Под сенью сакуры закопано мертвое тело! В это я могу поверить. Спросите, почему? А разве можно поверить в ее прекрасное цветение? Я не мог поверить в подобную красоту, последние два или три дня не мог найти покоя. Но теперь, наконец-то, момент истины настал. Под сенью сакуры закопано мертвое тело. В это я могу поверить.

Не знаю почему, но каждый вечер по дороге домой я вижу перед своими глазами множество предметов из своей комнаты: например, крошечное и очень тонкое лезвие безопасной бритвы. — Ты говорил, что этого не понимаешь. — Да и я тоже не понимаю. — Несомненно, и сакура, и эта бритва — явления одного порядка.

На самом же деле, какое цветущее дерево ни возьми, в пору его пышного цветения воздух вокруг пропитан своеобразной мистикой. Словно раскрученная юла, которая кажется абсолютно неподвижной, словно умело исполненное музыкальное произведение, которое рождает иллюзии, словно какой-то ореол, навевающий мысли о буйном размножении. Удивительная и живая красота, которая не может не тронуть сердце.

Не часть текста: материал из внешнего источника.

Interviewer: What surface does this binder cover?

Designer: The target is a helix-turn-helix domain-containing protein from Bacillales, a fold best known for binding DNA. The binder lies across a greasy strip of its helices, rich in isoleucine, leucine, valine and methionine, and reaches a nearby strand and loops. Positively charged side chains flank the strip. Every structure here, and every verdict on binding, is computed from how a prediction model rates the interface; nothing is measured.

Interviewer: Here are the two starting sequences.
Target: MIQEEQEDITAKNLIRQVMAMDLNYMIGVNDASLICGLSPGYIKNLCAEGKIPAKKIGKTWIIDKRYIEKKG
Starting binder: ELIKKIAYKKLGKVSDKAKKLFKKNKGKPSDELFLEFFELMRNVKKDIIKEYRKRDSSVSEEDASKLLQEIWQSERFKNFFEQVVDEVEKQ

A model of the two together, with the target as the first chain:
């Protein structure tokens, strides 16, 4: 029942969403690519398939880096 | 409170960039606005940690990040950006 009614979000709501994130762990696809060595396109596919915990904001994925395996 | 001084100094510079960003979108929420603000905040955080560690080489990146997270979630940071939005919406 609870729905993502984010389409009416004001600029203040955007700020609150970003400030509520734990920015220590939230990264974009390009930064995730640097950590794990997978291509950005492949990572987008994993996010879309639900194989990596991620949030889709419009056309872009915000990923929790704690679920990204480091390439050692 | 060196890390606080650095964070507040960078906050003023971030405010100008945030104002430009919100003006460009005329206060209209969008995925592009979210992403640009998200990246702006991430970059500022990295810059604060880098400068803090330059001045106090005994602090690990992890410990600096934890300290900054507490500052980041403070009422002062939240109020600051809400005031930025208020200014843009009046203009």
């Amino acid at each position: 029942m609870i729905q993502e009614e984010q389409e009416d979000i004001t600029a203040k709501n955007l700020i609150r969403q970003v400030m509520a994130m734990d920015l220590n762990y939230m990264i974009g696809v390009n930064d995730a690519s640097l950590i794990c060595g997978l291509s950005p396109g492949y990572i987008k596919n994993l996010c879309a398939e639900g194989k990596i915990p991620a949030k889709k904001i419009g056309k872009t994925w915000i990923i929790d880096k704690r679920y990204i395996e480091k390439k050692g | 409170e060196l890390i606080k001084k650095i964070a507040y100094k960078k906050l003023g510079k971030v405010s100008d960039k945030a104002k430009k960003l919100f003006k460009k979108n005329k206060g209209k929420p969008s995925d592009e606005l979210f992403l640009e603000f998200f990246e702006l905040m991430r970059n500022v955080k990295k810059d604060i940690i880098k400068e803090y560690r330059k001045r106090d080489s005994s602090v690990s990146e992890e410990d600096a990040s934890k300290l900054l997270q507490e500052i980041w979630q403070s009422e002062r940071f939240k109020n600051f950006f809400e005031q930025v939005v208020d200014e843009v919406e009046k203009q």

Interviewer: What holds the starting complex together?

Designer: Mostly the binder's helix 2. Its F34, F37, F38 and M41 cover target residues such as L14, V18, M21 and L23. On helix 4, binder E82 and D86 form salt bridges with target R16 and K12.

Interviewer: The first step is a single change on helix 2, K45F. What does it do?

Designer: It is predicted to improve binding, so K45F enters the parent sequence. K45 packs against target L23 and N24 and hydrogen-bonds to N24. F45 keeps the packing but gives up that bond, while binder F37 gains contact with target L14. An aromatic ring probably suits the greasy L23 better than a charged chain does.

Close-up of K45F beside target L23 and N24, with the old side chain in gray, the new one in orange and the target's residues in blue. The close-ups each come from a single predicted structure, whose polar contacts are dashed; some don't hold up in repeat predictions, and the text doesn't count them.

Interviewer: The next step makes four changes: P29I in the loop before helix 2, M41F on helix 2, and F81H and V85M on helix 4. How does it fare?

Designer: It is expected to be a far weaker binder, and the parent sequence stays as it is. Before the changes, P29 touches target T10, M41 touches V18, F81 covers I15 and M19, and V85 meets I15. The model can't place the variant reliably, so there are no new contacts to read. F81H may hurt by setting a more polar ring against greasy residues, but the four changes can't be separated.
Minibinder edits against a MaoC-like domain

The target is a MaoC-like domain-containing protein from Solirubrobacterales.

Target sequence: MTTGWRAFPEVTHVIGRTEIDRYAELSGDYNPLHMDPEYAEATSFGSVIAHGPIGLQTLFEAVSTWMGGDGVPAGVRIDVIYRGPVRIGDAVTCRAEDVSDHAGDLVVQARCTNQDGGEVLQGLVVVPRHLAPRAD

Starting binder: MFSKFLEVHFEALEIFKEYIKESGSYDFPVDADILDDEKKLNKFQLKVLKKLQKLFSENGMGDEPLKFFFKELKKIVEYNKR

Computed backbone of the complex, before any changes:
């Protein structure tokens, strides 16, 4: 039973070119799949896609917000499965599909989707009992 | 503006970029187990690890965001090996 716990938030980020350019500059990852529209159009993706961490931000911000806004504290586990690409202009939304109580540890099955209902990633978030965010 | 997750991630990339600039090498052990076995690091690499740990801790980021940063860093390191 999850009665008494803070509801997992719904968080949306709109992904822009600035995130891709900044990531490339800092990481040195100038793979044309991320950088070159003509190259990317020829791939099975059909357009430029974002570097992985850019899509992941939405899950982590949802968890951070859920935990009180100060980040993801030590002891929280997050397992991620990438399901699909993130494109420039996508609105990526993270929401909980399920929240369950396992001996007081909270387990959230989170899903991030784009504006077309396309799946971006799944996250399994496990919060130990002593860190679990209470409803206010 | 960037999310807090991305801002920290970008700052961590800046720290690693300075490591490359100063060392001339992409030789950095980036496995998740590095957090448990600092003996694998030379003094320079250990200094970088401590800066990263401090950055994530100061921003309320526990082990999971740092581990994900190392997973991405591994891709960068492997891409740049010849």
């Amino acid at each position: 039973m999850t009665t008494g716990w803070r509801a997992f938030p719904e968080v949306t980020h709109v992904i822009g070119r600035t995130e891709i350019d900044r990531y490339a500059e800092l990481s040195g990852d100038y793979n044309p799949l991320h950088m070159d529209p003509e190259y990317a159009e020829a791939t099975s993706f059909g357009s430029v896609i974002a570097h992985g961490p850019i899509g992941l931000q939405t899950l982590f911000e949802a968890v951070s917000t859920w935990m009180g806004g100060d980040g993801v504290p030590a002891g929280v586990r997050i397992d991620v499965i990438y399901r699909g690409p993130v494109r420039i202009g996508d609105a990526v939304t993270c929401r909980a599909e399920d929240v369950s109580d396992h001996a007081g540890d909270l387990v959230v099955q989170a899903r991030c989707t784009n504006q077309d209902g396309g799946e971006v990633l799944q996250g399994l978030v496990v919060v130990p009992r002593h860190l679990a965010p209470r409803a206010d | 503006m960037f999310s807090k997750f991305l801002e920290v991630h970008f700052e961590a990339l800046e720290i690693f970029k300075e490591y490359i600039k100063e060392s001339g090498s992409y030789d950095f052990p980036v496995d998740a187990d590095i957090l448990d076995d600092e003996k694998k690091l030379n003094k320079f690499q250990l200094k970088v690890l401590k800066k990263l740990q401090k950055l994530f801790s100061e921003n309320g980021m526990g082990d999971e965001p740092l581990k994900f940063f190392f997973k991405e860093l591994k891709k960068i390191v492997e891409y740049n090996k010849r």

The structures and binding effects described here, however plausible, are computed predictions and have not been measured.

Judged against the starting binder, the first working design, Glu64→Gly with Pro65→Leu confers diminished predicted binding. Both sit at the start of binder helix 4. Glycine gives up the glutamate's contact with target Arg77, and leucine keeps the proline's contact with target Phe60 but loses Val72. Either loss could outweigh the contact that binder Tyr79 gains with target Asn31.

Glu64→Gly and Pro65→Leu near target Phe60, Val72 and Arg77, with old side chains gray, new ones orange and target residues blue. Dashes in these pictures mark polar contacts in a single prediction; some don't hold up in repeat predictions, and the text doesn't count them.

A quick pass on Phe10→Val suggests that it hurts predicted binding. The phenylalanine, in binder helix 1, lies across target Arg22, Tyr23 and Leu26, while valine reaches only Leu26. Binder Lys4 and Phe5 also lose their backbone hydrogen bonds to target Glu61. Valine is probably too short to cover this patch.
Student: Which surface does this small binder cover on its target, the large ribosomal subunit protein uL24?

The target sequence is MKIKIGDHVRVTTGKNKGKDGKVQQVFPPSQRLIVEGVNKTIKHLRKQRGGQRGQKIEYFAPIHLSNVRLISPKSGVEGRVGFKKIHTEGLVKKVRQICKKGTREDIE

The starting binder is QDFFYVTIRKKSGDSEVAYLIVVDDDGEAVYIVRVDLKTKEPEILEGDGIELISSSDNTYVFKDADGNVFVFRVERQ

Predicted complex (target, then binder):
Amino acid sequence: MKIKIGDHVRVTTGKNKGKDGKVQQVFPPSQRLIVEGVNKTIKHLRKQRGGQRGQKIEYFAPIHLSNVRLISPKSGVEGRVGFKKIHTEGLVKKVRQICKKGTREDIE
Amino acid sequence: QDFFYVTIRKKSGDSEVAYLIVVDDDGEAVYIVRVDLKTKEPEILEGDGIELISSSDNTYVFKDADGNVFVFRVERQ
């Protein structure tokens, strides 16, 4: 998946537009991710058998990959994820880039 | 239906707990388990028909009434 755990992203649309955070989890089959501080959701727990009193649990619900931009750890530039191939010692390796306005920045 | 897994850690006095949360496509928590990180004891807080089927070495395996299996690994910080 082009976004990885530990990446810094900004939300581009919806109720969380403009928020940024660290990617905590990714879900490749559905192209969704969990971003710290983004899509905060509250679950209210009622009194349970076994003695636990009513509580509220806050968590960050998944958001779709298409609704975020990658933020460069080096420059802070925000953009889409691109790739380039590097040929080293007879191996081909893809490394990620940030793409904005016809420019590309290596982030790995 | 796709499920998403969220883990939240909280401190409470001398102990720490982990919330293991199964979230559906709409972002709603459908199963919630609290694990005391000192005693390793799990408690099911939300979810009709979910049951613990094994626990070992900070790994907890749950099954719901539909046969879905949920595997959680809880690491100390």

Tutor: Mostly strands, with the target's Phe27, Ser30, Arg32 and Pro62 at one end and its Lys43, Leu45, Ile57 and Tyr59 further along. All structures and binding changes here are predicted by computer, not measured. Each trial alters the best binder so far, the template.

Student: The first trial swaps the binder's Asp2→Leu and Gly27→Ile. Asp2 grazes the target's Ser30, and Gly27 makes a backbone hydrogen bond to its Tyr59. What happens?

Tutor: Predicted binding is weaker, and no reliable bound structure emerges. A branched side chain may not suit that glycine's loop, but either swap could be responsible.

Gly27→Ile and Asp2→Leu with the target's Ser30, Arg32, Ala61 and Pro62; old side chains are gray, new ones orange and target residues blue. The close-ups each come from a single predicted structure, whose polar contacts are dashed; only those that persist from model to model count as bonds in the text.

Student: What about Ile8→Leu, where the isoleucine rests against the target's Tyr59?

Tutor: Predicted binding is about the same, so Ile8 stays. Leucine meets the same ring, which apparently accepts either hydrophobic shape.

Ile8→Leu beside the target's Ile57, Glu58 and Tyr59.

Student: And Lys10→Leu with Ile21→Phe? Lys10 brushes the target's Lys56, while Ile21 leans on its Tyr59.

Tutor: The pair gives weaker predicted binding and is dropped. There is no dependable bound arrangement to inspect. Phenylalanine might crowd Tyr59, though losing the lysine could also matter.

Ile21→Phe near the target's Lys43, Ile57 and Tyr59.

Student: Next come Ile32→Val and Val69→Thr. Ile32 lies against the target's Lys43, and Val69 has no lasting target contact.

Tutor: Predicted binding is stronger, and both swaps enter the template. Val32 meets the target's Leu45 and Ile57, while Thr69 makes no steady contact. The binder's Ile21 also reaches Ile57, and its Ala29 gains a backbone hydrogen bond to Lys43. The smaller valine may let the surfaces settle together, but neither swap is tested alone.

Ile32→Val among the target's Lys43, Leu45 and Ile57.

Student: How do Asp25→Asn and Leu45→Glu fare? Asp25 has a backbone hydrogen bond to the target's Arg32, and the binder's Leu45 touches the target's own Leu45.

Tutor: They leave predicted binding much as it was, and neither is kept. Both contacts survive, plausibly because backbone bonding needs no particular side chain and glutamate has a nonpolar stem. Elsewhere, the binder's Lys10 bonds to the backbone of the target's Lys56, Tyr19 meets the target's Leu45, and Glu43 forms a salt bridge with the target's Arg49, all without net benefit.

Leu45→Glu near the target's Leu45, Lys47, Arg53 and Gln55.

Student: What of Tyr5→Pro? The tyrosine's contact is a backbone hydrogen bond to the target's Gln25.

Однако вчера и позавчера именно она вызвала во мне приступ меланхолии. Я почувствовал, что в этой красоте есть нечто, во что я не могу поверить. И я ощутил беспокойство, тоску, пустоту. А теперь я наконец-то все понял.

Попробуй представить, что под каждым деревом сакуры в полном цвету зарыто по мертвому телу. И тогда ты начнешь понимать, что вызвало во мне такое беспокойство.

Это может быть труп лошади, или кошки, или собаки, или человека, сгнивший, кишащий червями, неимоверно зловонный. И из него сочится прозрачная как кристалл жидкость. Корни сакуры, как хищный осьминог, обхватывают труп, вонзаются в него, словно щупальца морских анемонов, и высасывают жидкость.

Что создает такие лепестки, что создает такие тычинки? Я думаю, что именно эта кристальная жидкость, которая медленно, словно во сне, поднимается по сосудам растения.

Почему у тебя на лице такое несчастное выражение? Разве не красивая картина? Наконец-то я смог внимательно разглядеть цветы сакуры. Я освободился от мистики, которая вселяла в меня беспокойство вчера и позавчера.

Два или три дня назад я спустился в долину, гулял там, переступая с камня на камень. И там, и тут из брызг, словно Афродита, рождались подёнки с прозрачными крыльями и взлетали прямо в небо над долиной. Наверное, ты знаешь, что в небе у них состоится красивая свадьба. Я прошелся чуть-чуть и наткнулся на нечто странное. Я подошел к берегу высохшего озерца, от которого осталась небольшая лужа, и это было в луже. Ее поверхность переливалась, словно разлитая нефть. Что бы ты думал? Это были трупики подёнок с прозрачными крылышками, бесчисленное множество, может быть, десятки тысяч. Сплошной пленкой они покрывали поверхность воды, от сложенных крылышек исходил блеск, словно от масла. Это было кладбище поденок, которые завершили откладывание яиц.

Зрелище поразило меня до глубины души. Я испытал жестокую радость, вероятно, одного рода с той, что переживает извращенец, раскопавший могилу и наслаждающийся видом трупа.

Ничто в этой долине меня не радовало. И камышовки, и синицы, и молодая зеленая поросль, что клубилась в белых солнечных лучах, казались мне не более чем неясными умозрительными образами. Мне была необходима трагедия. Тогда возникало равновесие, тогда мои умозрительные образы приобретали ясность. Мое сердце как злой дух томится в унынии. И только тогда, когда уныние становится совершенным, мое сердце успокаивается.

— Ты вытираешь под мышками. Выступил холодный пот? У меня тоже. Не расстраивайся. Представь, что это нечто вроде липкой спермы. Тогда уныние станет совершенным.

Под сенью сакуры закопано мертвое тело!

Откуда появилась мысль о закопанном трупе, ума не приложу, но теперь она стала одним целым с сакурой и, сколько ни тряси головой, никак не хочет отвязываться.

Сейчас я чувствую желание выпить сакэ за цветение сакуры с таким же правом, как и те крестьяне, что устраивают пикник под ее сенью.